Schon als Kleinkind bekommt Joe die Kälte in einer auf Liebe gegründeten Beziehung vorgeführt. Sexuelles Vergnügen dagegen ist bei ihr früh positiv besetzt. Ihr erster, ernüchternd stumpfer Intimkontakt mit einem Mann setzt ein lebensbestimmendes Trauma. Ihre Fähigkeit zu lieben läßt sie verkümmern; mehr noch, sie rechtfertigt dies vor sich selbst, indem sie die Liebe für absurd erklärt, im Gegensatz zur Erotik. Fortan lebt sie ihre Sexualität bis zum zwanghaften Exzess aus.

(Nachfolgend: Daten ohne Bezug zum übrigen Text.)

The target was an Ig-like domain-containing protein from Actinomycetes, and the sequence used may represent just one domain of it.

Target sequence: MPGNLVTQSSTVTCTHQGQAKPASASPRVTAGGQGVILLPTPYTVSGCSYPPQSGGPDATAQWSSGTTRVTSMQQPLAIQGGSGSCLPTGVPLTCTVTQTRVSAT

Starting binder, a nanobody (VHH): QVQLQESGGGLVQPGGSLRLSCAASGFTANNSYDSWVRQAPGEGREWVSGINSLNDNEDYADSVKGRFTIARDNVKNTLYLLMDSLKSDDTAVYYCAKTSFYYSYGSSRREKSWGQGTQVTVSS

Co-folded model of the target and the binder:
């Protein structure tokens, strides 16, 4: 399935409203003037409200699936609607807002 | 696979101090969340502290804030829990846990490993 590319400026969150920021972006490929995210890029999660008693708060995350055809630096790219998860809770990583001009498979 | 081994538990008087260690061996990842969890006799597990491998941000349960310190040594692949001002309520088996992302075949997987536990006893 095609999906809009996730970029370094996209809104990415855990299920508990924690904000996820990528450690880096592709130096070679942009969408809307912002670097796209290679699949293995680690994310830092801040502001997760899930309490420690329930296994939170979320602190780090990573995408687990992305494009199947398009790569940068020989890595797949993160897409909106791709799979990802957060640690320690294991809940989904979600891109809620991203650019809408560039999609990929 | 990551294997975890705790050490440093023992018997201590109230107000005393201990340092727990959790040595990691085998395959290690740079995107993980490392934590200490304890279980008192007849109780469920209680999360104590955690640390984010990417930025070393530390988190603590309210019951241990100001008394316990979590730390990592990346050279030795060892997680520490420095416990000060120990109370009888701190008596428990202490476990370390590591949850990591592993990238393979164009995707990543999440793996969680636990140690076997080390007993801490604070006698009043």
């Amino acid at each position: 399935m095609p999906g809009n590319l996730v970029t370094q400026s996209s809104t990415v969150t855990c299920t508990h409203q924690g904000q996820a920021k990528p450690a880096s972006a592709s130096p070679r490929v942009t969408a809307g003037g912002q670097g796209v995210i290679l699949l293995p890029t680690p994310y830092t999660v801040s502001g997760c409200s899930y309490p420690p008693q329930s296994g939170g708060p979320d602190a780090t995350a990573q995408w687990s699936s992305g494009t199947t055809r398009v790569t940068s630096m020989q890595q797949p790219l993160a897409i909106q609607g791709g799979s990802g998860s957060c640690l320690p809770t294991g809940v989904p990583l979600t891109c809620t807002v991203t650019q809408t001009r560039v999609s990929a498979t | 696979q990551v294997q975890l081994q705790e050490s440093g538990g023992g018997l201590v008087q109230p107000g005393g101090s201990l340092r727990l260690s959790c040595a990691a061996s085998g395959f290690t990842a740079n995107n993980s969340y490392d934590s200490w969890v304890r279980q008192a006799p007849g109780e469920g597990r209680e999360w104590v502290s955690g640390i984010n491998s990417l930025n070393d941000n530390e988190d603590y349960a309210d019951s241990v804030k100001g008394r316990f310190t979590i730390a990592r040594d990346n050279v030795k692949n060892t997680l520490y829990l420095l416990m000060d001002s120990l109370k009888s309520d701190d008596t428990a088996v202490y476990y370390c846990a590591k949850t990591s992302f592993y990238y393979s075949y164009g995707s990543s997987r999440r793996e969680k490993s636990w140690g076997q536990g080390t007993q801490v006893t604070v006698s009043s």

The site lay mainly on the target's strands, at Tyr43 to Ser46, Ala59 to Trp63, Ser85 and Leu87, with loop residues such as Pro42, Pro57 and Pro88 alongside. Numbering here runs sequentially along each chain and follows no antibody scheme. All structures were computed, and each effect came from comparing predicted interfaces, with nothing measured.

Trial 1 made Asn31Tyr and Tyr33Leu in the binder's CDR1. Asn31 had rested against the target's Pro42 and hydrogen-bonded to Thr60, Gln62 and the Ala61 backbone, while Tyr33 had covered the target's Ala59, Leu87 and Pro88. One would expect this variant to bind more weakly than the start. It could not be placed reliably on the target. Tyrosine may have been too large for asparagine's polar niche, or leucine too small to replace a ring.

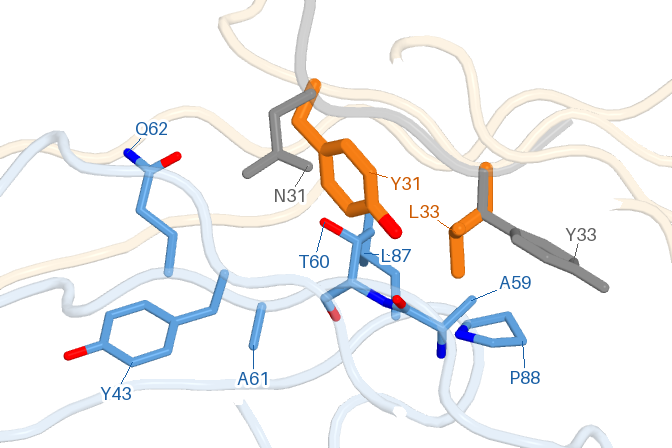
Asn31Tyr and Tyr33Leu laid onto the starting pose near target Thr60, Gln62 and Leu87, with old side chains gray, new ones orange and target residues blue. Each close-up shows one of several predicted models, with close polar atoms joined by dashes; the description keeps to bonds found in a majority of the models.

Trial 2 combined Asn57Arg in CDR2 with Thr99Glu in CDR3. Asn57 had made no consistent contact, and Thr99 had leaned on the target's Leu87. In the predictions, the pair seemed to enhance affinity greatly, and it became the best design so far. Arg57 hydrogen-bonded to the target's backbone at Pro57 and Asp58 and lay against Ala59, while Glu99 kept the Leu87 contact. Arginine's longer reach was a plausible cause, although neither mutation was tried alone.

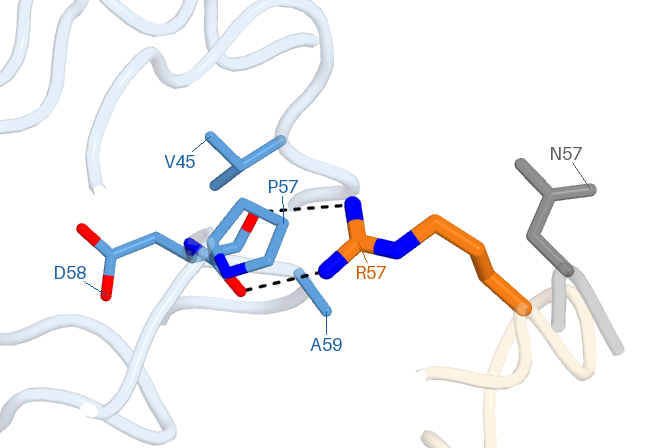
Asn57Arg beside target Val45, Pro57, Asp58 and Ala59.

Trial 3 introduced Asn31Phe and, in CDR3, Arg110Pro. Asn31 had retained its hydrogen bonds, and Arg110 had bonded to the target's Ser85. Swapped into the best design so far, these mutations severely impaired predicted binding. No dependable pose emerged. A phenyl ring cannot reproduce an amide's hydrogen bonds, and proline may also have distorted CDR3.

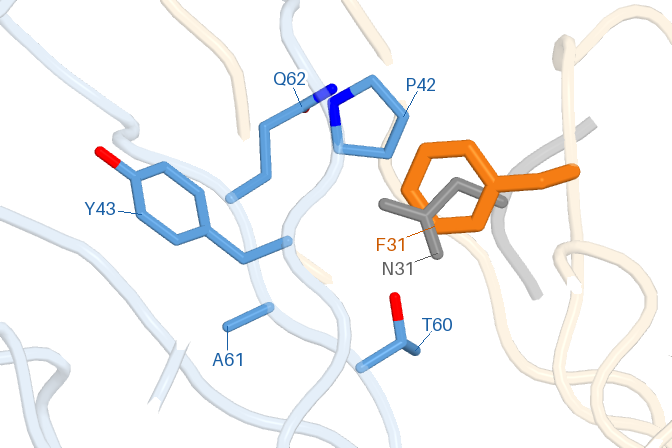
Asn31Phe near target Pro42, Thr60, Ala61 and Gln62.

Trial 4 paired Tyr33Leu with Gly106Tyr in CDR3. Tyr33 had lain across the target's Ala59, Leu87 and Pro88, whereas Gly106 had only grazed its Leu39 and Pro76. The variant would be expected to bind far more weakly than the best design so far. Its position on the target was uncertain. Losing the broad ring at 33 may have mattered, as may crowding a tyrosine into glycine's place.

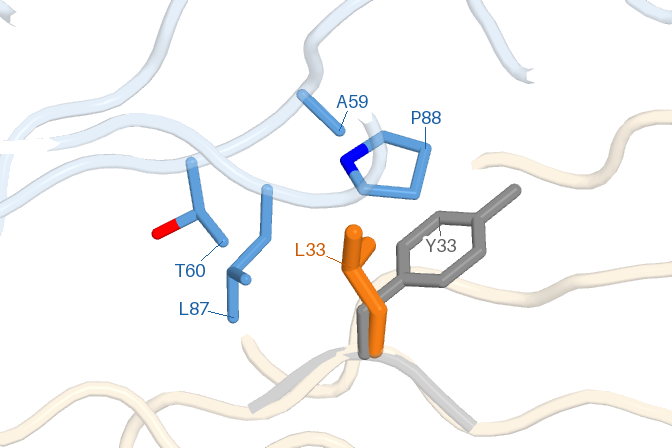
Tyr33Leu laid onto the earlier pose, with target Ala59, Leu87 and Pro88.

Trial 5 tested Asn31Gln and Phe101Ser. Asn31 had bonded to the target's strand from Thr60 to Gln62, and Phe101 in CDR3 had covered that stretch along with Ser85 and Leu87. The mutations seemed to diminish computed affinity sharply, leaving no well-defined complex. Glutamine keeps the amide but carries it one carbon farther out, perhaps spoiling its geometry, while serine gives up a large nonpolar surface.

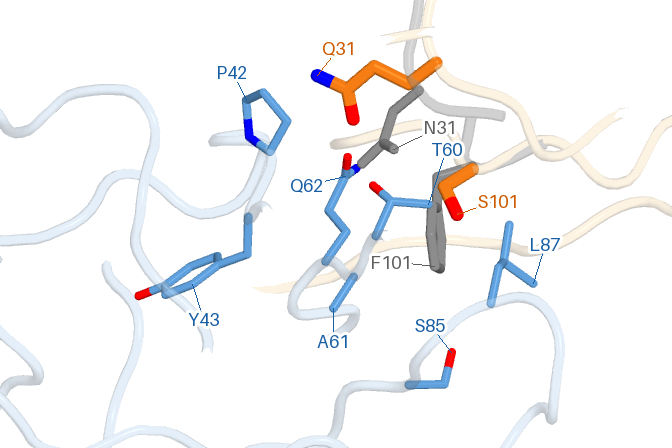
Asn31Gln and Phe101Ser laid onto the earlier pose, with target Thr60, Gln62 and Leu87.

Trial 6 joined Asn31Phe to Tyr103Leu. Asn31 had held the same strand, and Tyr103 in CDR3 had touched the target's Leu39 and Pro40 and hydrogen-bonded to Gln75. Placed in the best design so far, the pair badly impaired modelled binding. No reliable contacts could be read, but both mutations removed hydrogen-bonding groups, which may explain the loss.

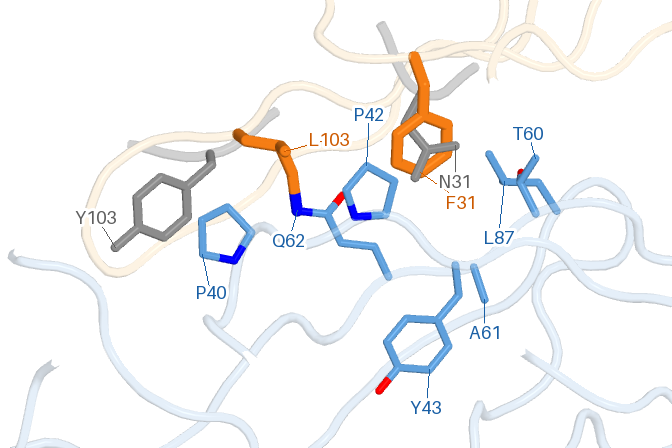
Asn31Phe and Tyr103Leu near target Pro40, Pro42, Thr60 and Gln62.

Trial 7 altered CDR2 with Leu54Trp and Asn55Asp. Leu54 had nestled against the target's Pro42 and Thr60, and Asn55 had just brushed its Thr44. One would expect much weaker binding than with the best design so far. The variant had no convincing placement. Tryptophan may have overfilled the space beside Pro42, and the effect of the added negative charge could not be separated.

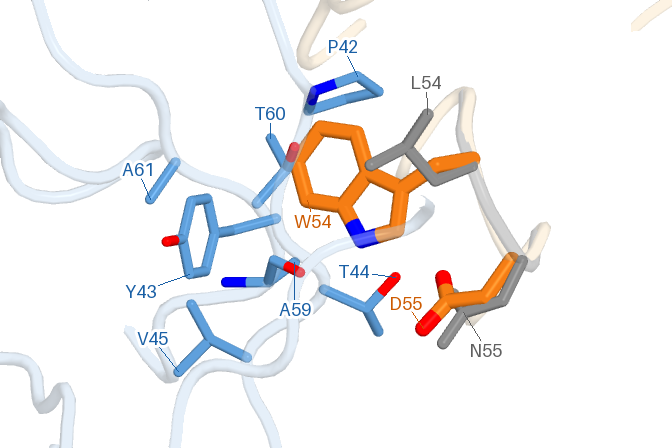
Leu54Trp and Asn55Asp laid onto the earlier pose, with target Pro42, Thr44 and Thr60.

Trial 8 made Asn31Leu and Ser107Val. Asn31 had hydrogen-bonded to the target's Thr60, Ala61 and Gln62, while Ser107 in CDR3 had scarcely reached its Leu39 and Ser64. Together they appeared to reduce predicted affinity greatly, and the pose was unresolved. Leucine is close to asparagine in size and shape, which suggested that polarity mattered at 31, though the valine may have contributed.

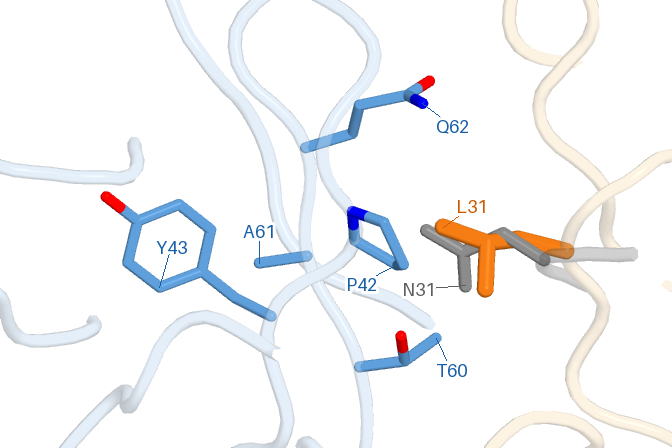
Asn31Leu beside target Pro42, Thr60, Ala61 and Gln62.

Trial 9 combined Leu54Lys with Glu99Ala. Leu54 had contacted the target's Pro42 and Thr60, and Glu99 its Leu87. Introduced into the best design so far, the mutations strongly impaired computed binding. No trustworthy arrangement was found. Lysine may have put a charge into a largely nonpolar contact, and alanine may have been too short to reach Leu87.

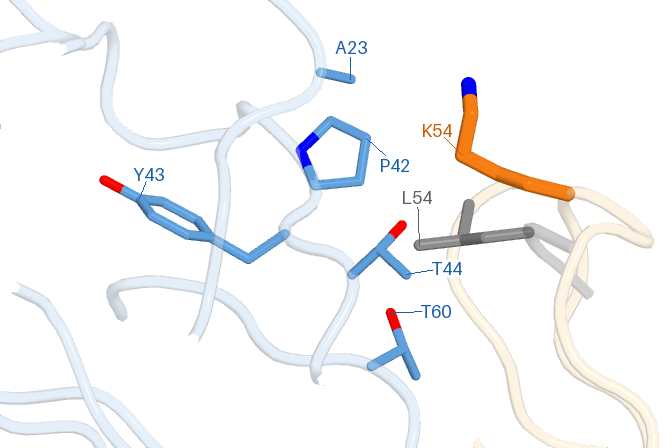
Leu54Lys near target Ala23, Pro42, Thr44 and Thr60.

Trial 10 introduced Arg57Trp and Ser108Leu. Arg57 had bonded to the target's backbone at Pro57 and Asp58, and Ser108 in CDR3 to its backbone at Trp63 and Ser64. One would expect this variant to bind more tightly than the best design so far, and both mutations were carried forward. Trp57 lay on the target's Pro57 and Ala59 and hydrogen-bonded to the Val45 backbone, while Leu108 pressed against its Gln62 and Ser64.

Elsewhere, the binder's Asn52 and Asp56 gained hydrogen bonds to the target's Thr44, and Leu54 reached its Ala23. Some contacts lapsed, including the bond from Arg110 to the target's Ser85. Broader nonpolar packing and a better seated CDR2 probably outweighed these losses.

Von Trier zieht einen eleganten, anspruchsvollen Dialog über die Polarisierung von Liebe und Erotik als Ergebnis gestörter Persönlichkeitsentwicklung auf. Joes verstörende Schilderungen weiß Seligman durch verblüffende Analogien aus Kunst und Wissenschaft zu spiegeln, die von Triers Kamera und Schnitt virtuos verarbeiten. Favoriten bei der Paarung durch Dekonstruktion einer Fuge von Bach zu erklären – nicht schlecht. Auf diese Weise ist der Film künstlerisch gelungen; ohne diesen Kunstgriff wäre er wohl zu drastisch. Die explizite Zurschaustellung teils sehr unästhetischer Ansichten bringt für sich jedenfalls weder Erkenntnis- noch Lustgewinn. Deswegen auch nicht leicht zu verdauen; indes hatte ich einen völlig unzugänglichen Film erwartet und bin nun doch positiv überrascht worden.